Robson contended he had struck a deal with the buyer's lawyer on the day of the auction for the sale to be rescinded, but the other lawyer didn't honor the agreement.
The jury found Robson was to blame for the foreclosure and eviction.
In late 1990, still believing Robson could reclaim the camp for them, the McLaughlins reached an agreement with businessman Masayoshi Okumura. Okumura paid them to build tourist cabins and a building designed for aurora viewing at the camp.
But the McLaughlins didn't tell Okumura about the ownership dispute, and when they lost the camp he sued them for fraud and won a judgment of just over $1 million.
The McLaughlins claimed Robson told them they were not obliged to tell Okumura about the ownership issues, which Robson denied during the trial.
But the jury this week found that Robson was directly responsible for the loss of that suit.
Two related suits were pending against the McLaughlins in the early 1990s. In August 1993, their bankruptcy trustee agreed to sell the Mclaughlins' interest in the suits to the Chatanika Gold Camp Partnership.
It wasn't clear whether the trustee had in the process also sold away the couple's right to sue Robson for malpractice. The McLaughlins filed a motion for clarification in bankruptcy court.
It was here, the jury concluded, that Robson's behavior crossed the line from negligence to fraud. In December 1994, Robson signed an agreement to drop the McLaughlins' motion for clarification, without consulting them.

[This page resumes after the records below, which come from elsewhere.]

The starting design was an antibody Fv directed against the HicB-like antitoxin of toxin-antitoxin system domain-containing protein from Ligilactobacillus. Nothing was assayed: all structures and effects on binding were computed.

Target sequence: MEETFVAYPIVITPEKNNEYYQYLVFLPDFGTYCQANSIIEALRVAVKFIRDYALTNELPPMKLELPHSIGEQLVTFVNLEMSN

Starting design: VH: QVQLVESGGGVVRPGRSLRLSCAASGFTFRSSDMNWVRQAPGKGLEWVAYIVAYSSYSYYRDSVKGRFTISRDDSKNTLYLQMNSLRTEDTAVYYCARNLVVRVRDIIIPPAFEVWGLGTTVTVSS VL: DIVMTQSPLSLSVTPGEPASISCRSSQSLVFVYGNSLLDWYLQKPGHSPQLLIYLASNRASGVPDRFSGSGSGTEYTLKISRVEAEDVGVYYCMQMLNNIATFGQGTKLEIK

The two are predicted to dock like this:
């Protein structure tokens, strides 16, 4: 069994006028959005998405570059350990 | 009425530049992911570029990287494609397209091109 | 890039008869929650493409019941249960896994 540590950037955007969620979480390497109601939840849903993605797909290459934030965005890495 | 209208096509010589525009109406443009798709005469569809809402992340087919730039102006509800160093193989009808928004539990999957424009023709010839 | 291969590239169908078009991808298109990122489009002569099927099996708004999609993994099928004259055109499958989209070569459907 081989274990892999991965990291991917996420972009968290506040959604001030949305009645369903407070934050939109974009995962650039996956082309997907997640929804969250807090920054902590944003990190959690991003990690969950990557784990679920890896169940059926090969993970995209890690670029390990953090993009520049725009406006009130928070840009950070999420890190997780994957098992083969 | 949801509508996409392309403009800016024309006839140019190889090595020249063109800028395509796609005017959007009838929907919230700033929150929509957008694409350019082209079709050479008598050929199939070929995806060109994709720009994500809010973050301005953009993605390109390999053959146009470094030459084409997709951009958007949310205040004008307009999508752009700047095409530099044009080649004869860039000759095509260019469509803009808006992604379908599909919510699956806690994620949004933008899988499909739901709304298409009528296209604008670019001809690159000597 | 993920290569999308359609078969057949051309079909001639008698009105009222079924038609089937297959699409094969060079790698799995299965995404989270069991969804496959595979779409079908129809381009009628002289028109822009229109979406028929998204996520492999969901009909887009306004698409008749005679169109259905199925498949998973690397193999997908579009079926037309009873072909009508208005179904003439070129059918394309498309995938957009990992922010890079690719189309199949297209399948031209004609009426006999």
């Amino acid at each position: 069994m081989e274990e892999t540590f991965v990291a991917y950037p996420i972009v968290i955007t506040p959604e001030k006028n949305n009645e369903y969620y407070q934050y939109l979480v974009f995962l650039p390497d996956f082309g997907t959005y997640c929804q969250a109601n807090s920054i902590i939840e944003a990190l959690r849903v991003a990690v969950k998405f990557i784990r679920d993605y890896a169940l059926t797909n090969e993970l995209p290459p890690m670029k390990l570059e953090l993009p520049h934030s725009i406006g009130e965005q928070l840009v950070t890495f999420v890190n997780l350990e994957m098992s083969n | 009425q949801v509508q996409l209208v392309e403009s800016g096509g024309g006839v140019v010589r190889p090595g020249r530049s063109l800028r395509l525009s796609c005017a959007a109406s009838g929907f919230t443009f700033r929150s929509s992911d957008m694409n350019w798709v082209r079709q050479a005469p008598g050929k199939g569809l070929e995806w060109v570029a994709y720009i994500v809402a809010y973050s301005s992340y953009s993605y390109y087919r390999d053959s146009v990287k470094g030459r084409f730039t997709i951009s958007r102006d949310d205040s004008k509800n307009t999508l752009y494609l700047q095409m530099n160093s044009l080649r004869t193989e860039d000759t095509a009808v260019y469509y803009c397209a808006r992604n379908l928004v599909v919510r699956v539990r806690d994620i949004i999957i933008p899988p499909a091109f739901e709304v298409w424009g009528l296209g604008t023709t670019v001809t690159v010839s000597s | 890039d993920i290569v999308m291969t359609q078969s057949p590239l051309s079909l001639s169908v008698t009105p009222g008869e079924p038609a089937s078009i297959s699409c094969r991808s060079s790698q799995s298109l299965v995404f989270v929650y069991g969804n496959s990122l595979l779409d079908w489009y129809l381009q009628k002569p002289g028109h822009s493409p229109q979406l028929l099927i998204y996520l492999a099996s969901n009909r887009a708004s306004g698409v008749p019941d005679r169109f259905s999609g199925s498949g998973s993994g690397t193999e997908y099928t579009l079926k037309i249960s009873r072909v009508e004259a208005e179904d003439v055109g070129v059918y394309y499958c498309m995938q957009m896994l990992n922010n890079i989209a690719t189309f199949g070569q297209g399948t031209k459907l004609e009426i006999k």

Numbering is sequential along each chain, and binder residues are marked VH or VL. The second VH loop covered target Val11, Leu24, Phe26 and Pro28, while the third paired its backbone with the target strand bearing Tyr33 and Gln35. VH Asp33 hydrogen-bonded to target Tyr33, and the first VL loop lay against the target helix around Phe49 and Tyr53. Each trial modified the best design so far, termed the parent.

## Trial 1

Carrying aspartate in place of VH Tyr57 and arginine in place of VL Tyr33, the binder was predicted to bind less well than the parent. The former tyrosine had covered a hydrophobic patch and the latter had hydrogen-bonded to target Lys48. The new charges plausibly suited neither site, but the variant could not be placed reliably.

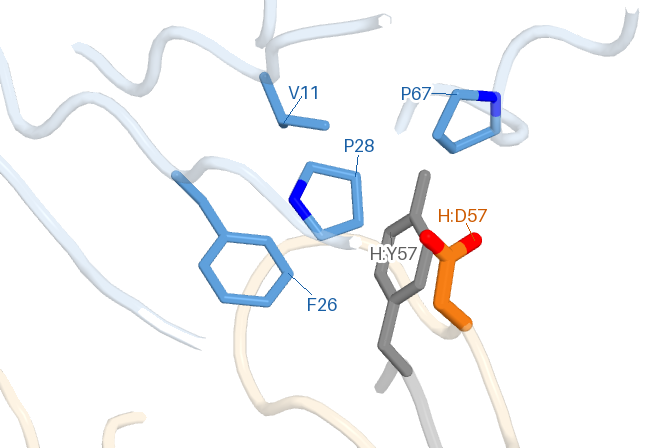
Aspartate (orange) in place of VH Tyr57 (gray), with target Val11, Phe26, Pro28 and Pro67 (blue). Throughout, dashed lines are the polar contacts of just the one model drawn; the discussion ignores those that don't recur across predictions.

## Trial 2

Robson admitted signing the document without speaking to the McLaughlins, but said it was just one in a stack of documents and he had not realized its significance.
The jury also decided Robson was negligent in the bankruptcy proceeding by failing to inform the McLaughlins that their right to sue him counted as an asset.
Finally, the jury ruled that Robson's decision to transfer the land parcels to his wife and the trust was an attempt to protect those parcels from a potential lawsuit.
The McLaughlins' lawyer noted the process of transferring the land began the same day in 1995 that the couple threatened to sue.
Altogether, the jury awarded the McLaughlins $2,269,454, including $300,000 in non-economic damages, such as pain and suffering, and $750,000 in punitive damages.